● Aim of the task: Wherever the string "interface" appears in the entries below, return the line that holds it.

● Task data:
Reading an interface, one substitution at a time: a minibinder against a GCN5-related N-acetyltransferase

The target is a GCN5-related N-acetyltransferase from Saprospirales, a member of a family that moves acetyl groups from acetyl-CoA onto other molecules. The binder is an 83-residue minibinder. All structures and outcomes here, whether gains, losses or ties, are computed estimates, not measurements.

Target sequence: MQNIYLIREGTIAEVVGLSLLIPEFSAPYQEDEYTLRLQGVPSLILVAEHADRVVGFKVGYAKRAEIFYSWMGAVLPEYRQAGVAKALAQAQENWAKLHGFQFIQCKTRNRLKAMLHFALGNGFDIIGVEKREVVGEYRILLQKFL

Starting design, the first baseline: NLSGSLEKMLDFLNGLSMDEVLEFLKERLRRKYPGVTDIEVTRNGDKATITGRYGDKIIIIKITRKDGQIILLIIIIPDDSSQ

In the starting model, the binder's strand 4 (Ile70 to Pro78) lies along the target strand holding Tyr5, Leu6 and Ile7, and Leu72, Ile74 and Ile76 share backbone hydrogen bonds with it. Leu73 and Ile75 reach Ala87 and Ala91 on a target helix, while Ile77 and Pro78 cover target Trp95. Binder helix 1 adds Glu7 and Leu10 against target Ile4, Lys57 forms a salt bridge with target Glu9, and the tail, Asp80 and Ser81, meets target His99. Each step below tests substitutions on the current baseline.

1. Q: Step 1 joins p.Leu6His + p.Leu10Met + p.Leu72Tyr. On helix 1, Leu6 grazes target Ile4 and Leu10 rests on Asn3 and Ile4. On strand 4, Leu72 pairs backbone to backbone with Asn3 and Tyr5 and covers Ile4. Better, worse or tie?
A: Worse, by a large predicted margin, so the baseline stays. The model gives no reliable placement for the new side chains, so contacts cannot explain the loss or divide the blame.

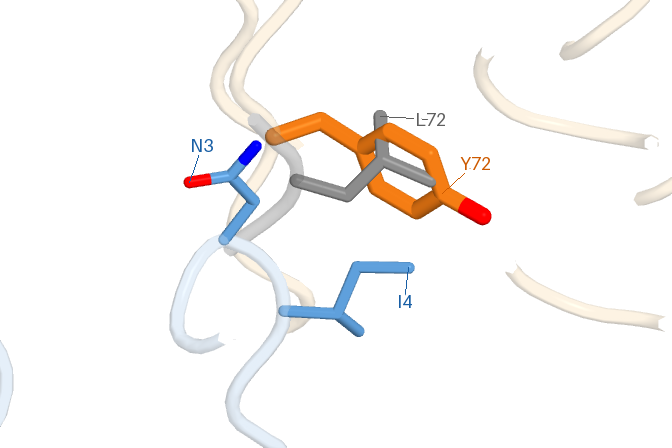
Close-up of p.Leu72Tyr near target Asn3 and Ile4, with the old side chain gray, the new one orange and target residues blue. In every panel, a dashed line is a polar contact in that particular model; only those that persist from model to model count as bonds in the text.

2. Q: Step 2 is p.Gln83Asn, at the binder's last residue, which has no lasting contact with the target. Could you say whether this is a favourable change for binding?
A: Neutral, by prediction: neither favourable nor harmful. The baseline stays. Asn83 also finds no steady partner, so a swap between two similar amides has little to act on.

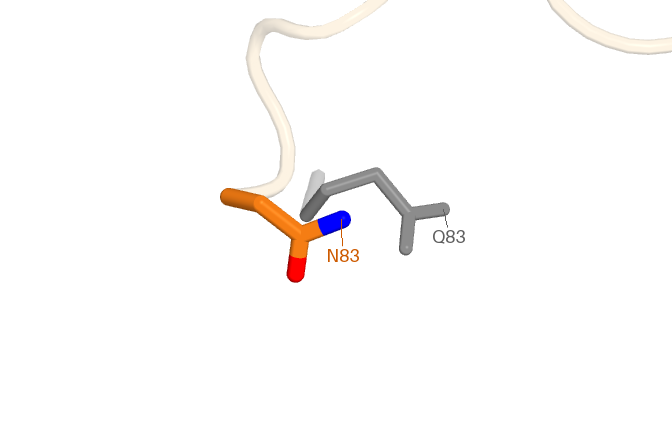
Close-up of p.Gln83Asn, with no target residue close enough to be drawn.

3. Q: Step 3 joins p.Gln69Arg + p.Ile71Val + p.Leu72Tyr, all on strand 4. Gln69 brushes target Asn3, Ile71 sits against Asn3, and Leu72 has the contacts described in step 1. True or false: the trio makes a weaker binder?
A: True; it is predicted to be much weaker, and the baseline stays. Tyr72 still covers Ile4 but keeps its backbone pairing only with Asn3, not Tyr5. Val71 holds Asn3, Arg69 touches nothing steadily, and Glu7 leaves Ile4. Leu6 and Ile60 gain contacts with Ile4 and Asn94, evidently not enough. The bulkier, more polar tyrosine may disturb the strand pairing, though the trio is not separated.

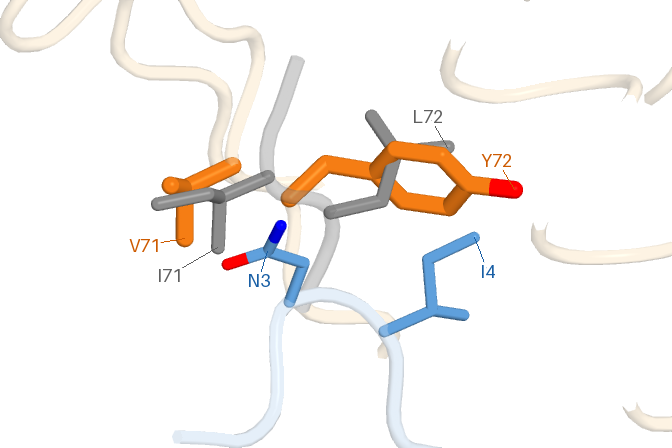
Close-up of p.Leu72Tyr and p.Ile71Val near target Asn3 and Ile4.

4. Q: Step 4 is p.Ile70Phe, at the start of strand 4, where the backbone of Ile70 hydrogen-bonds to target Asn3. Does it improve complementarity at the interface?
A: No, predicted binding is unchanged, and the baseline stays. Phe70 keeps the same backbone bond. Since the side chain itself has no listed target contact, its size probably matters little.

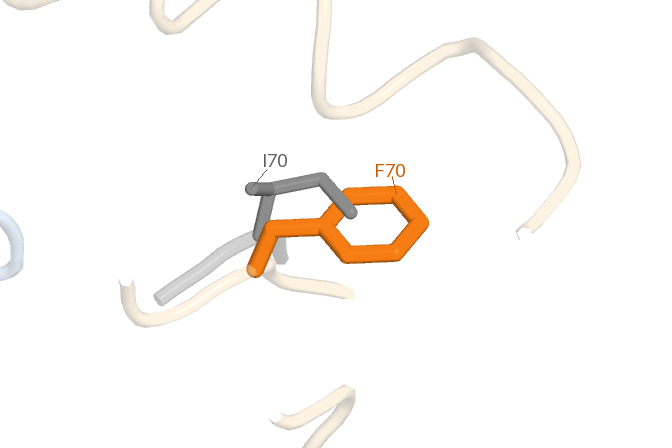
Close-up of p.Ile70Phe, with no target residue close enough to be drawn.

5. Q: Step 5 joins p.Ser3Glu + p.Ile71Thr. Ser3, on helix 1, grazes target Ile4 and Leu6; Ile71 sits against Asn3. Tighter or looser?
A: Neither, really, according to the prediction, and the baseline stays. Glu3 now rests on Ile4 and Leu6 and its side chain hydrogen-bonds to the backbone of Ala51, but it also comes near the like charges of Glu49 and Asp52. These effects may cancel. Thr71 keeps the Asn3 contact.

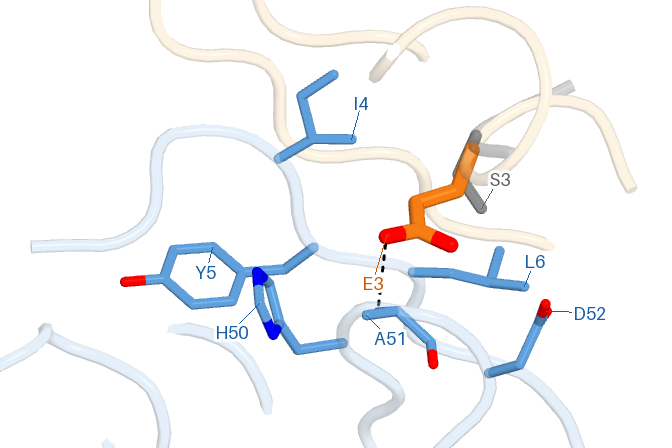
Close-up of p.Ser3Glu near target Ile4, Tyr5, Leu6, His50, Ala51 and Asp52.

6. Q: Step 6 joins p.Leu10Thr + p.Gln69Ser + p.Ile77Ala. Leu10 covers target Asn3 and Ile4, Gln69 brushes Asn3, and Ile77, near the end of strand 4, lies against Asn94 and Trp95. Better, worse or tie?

● Solution to this problem:
Reading an interface, one substitution at a time: a minibinder against a GCN5-related N-acetyltransferase
4. Q: Step 4 is p.Ile70Phe, at the start of strand 4, where the backbone of Ile70 hydrogen-bonds to target Asn3. Does it improve complementarity at the interface?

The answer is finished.